这类多边主义的成功实践,为巴西在国际舞台上赢得尊重和认可,也为全球治理的民主化和公平化做出重要贡献。特朗普上任后采取的单边主义政策,脱离多个国际多边组织,如巴黎气候协议和联合国教科文组织,使得美国能够减少与其他国家的合作,更加肆无忌惮地推进自身国家利益。在这一背景下,卢拉的多边主义理念与特朗普的单边主义形成鲜明对比,两者之间的政策差异将导致严重的矛盾和外交摩擦。此外,美国退出国际多边组织后,这些组织的影响力和权威性大幅下降,缺乏美国的支持使得这些机构更难有效推动国际合作。与拜登时期美国对气候议题的积极支持不同,卢拉在推动多边合作时将面临缺乏经济支援和政治支持的困境。特朗普的“单边退群”行为直接削弱国际多边机制的作用,使得卢拉的多边主义外交策略更加艰难。

在气候外交领域,美国特朗普2.0政府与巴西3.0卢拉政府在气候变化问题上的立场截然不同,这种差异在政策取向、国际合作及环保目标等多个方面均有所体现。特朗普政府对气候政策态度极为消极,其第一任期内的“美国优先”政策充分体现了这一点。在特朗普1.0时期,他曾高调宣布美国退出《巴黎气候协定》,并在环保法规的执行上明显放松。在特朗普进入2.0时代后又第一时间退出《巴黎气候协定》。特朗普就职前三天,美国联邦储备委员会(美联储)1月17日宣布,已退出净零银行联盟(Net Zero Banking Alliance)一个致力于研究如何在金融体系中监管气候风险的全球中央银行和监管机构联盟。[5]在他看来,气候变化政策可能会给美国经济带来不必要的负担,特别是在能源生产领域。特朗普坚定地支持化石燃料产业的发展,主张美国能源独立,对可再生能源和环保政策的过度依赖持反对态度。他认为,减少监管、推动传统能源发展才是美国在全球竞争中保持领先地位的关键。

卢拉3.0政府在气候变化问题上的态度则截然相反。卢拉认为气候变化是全球性问题,需要通过国际协作来应对。卢拉在其任内承诺支持《巴黎气候协定》,并强调巴西将采取积极措施减少温室气体排放,推动可持续发展。卢拉政府特别关注亚马逊雨林的保护,承诺采取有效措施遏制非法砍伐活动,并促进生态保护与生物多样性的维护。

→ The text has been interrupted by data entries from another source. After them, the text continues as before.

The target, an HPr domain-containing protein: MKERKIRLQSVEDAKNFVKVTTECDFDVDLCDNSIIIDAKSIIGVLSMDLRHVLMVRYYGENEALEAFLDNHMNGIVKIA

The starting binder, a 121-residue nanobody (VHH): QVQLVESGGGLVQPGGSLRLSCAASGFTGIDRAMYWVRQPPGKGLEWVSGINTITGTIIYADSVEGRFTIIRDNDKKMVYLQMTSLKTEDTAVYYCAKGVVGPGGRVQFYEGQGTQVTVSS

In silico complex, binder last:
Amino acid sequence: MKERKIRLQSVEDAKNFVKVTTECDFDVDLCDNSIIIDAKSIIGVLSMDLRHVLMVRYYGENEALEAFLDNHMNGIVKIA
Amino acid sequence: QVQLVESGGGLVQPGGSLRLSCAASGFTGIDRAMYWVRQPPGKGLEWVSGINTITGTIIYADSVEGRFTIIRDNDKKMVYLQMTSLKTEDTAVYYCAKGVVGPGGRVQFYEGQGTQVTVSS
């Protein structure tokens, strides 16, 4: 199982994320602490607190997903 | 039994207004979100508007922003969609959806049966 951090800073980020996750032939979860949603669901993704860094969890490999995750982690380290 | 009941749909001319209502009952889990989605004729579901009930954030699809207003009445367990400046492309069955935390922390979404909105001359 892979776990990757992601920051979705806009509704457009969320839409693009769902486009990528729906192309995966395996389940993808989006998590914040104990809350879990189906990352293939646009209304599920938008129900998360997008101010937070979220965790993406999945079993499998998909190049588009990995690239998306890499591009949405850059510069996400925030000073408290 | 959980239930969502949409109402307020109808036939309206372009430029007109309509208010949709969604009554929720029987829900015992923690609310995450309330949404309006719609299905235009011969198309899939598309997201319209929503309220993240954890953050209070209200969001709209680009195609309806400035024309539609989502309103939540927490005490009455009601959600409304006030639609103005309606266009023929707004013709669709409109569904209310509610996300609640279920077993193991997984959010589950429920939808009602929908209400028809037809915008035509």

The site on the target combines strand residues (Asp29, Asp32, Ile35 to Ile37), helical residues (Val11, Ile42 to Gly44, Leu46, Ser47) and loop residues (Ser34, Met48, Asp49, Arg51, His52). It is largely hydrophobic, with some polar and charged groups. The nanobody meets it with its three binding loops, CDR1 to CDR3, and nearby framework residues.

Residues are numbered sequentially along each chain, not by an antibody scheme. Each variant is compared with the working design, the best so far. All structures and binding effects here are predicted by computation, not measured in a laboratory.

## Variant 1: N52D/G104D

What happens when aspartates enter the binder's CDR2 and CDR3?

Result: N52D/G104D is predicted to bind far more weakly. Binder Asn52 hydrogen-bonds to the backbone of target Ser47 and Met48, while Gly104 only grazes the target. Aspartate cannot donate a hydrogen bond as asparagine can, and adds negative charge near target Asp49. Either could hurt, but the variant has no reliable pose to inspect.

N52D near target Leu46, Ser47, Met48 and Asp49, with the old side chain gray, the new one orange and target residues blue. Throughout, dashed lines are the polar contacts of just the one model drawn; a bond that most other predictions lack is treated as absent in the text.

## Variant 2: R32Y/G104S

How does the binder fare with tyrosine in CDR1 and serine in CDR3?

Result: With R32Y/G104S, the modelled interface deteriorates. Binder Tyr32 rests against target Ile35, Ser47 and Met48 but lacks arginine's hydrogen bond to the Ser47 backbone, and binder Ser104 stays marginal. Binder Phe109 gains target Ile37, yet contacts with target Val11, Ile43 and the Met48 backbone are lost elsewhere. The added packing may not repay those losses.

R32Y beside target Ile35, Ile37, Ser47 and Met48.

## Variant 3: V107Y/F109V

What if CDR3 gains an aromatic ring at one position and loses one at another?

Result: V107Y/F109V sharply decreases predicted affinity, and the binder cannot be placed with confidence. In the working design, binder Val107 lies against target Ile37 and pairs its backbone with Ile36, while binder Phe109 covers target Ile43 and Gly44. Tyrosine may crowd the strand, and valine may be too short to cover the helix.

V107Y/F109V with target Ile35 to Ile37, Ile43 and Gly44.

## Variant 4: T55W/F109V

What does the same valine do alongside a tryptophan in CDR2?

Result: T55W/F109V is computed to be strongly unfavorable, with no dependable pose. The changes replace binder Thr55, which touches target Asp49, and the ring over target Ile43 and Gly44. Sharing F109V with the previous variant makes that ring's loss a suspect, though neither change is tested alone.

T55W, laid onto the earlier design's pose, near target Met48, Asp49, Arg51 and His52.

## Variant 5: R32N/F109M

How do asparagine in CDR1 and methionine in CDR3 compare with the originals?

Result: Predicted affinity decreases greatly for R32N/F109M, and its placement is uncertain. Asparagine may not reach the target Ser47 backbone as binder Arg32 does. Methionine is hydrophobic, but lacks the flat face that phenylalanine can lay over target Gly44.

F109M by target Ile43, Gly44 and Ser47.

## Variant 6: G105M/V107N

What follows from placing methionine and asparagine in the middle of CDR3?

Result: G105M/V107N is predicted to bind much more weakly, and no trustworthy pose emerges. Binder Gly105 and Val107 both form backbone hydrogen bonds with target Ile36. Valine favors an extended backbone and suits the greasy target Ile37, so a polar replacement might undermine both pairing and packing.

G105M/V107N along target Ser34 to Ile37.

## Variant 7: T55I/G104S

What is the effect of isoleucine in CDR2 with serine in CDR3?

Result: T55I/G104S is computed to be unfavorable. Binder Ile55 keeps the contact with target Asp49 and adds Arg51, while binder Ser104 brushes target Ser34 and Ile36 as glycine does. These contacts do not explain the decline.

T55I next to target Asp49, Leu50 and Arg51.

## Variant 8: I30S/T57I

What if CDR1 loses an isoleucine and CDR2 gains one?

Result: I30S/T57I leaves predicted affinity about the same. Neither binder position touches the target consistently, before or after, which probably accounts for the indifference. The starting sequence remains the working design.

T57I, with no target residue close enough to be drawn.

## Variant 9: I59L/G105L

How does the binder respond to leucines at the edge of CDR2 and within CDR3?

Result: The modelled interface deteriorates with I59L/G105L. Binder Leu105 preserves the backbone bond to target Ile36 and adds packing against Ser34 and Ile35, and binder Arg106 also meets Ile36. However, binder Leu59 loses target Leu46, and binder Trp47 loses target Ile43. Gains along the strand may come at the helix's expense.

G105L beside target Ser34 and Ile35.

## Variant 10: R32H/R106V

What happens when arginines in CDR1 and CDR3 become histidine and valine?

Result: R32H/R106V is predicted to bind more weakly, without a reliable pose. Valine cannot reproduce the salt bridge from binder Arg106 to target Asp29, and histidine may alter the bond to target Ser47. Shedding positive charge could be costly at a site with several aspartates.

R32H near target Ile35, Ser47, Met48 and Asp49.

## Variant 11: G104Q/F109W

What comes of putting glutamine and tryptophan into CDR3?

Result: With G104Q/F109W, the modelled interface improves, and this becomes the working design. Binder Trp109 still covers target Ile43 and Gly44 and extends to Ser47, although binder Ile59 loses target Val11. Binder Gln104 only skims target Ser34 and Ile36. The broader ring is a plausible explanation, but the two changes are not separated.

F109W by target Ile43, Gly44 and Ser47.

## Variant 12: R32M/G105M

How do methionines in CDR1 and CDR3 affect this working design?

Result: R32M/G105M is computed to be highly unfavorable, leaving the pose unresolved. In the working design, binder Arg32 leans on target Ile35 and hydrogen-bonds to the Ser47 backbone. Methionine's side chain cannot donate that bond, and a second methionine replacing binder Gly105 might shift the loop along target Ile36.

拜登时期的美国政府对巴西的气候变化外交给予了极大的支持,2024年11月17日,拜登成为首位在任期间访问亚马逊雨林的美国总统。在访问期间,他宣布向亚马逊基金追加5000万美元捐款,使美国对该基金的总承诺达到1亿美元。拜登签署宣言,将11月17日定为“国际保护日”,以强调全球环境保护的重要性。[6] 根据《巴黎协定》制定的国家气候行动计划,2021年7月31日,共有113个缔约方新提交或更新了86份NDC。[7]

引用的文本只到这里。